Wolf: Die Forderung nach einer adäquaten Honorierung unserer Leistungen ist ohne Wenn und Aber richtig. Das AMNOG trifft uns in der von uns vorhergesagten Härte. Der Großhandel reicht seine Belastung an uns weiter. Außerdem haben wir immer noch keine Rechtssicherheit beim Apothekenabschlag für 2009 und 2010. Viele Kolleginnen und Kollegen sind deshalb bereits in einer schwierigen Lage. Noch länger warten konnten wir nicht. An der aktuellen Situation gemessen war es für den Beschluss des ABDA-Gesamtvorstandes höchste Zeit. Auf der anderen Seite brauchen wir aber belastbare Zahlen, mit denen wir unseren Forderungen Nachdruck verleihen können. Berechnungen über die Auswirkungen des AMNOG gibt es zwar schon seit einigen Monaten, doch waren dies Projektionen der ersten Monate 2011 auf das Gesamtjahr. Mittlerweile können wir die Konsequenzen des AMNOG auf die Apotheken jedoch gut belegen. Der Rohertrag in den Apotheken ist 2011 deutlich zurückgegangen. Rund 400 Apotheken werden in diesem Jahr schließen müssen. Unser Honorar ist nicht mehr akzeptabel.

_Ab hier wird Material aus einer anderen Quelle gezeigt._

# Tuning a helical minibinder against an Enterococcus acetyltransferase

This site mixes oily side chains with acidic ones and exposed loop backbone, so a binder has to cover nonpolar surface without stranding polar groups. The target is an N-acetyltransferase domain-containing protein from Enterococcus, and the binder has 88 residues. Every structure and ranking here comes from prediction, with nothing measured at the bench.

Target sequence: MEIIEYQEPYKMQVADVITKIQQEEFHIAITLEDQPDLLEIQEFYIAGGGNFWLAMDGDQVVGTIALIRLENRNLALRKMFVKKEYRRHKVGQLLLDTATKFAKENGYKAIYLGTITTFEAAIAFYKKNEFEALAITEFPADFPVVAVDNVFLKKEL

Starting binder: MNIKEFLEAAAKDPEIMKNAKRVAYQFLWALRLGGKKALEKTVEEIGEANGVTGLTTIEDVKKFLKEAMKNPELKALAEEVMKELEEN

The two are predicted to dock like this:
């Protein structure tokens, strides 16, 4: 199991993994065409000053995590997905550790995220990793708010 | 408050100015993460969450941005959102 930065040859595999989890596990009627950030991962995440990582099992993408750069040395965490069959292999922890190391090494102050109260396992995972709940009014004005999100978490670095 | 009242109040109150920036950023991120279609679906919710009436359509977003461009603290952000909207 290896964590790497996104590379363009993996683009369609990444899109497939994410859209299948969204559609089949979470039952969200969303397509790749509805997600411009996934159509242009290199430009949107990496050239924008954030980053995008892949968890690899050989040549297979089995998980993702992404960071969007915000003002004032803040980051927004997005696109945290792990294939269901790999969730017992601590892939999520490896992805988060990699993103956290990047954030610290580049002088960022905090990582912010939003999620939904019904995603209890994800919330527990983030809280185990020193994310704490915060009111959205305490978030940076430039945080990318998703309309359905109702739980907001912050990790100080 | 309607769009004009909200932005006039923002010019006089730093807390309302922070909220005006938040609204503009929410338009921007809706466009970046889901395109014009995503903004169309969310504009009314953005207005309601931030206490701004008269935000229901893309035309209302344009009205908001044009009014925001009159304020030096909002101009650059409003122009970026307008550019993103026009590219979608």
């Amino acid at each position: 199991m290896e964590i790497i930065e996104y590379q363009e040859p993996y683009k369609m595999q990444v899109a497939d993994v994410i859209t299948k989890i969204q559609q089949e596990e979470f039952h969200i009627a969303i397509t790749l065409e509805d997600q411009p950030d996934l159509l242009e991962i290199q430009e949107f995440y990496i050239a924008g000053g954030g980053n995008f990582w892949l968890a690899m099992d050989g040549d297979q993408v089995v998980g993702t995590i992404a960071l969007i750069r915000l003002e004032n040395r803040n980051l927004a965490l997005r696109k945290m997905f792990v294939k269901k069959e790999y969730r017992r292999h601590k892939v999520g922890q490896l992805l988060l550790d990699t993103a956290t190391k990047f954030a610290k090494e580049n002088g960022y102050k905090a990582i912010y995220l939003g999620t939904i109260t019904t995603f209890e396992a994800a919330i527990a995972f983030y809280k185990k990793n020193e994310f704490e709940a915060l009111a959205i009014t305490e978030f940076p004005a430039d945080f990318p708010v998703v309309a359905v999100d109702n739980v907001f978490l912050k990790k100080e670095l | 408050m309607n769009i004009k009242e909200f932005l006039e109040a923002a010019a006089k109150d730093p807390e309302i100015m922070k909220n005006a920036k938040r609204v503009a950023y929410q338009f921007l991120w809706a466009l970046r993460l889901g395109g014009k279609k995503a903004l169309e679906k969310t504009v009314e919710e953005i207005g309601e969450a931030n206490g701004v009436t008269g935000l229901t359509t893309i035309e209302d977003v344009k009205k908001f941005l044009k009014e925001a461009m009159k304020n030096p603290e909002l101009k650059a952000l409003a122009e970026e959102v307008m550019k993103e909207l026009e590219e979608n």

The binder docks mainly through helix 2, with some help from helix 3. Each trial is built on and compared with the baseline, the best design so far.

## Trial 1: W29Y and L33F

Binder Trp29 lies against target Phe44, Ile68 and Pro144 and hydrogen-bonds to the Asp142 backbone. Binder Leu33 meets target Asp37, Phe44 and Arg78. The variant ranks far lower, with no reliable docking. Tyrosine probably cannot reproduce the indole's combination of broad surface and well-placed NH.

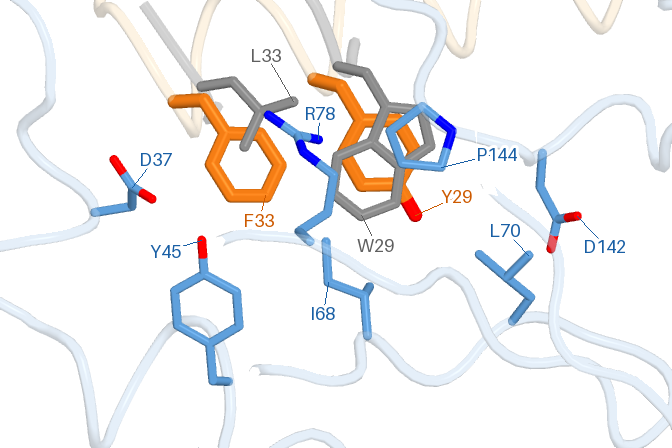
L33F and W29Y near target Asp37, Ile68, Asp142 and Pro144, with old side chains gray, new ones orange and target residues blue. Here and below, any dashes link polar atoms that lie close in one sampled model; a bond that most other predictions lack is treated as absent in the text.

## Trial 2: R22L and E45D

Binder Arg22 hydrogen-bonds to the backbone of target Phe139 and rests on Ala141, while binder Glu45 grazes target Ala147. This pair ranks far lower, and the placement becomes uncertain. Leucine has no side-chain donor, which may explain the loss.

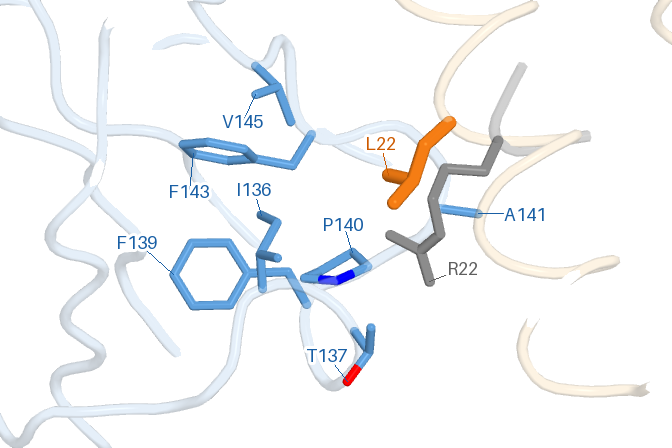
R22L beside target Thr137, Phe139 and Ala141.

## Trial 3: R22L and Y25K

Ebbe in der Kasse, Die ABDA will gegen die AMNOG-bedingte finanzielle Misere der Apotheker vorgehen.

Fotos: PZ/Archiv


Die Politik hatte von uns verlässliche Zahlen gefordert, jetzt liegen sie auf dem Tisch. Wir wollen ein dickes Brett bohren, das geht nicht ohne solide Vorbereitung. Jetzt werden wir darüber mit der Regierung diskutieren.

 

PZ: An welchen Stellen soll die Honorierung geändert werden? Wofür sollen die Apotheker in Zukunft mehr Geld erhalten?

 

Wolf: An erster Stelle steht die Forderung nach einer Dynamisierung der fixen Vergütung von 8,10 Euro. In der GKV-Versorgung ist unser Stückrohertrag aus dem Fixum seit 2004 konstant. Gleichzeitig steigen aber unsere Sach- und Personalkosten. Das kann kein Betrieb langfristig aushalten.

 

Das Modell der packungsabhängigen Vergütung ist richtig. Es kann aber nicht langfristig funktionieren, wenn die Vergütung statisch ist. Wir brauchen eine flexible und intelligente Lösung. Die Honorierung muss nach festen Kriterien unter Berücksichtigung der Kostensteigerungen angepasst werden.

 

Handlungsbedarf gibt es auch bei der Vergütung unserer Gemeinwohlpflichten. Nacht- und Notdienst sind für die Apotheken ein Zuschussgeschäft, dasselbe gilt für Rezepturen und die Dokumentation bei Betäubungsmitteln (BTM). Heute werden Apotheker dafür bestraft, wenn sie diese Leistungen erbringen. Das darf so nicht bleiben. Wir fordern zumindest Kostendeckung bei den Gemeinwohl­pflichten.

 

Und schließlich muss die Bundesregierung die Belastungen des AMNOG für die Apotheken zum Jahresende auslaufen lassen. Wir haben bereits in einem Jahr so viel Ertrag verloren wie die Bundesregierung für zwei Jahre eingeplant hatte. Ab Anfang 2012 muss der Apothekenabschlag wieder von Deutschen Apothekerverband und GKV-Spitzenverband verhandelt werden. Dabei fordern wir eine gesetzlich fixierte Ausgangsbasis von 1,75 Euro.

 

PZ: Für die Umsetzung des Zukunftskonzeptes von ABDA und KBV haben Apotheker und Ärzte ebenfalls ein Honorar veranschlagt. Ist dies Teil ihrer aktuellen Forderungen oder eine andere Baustelle?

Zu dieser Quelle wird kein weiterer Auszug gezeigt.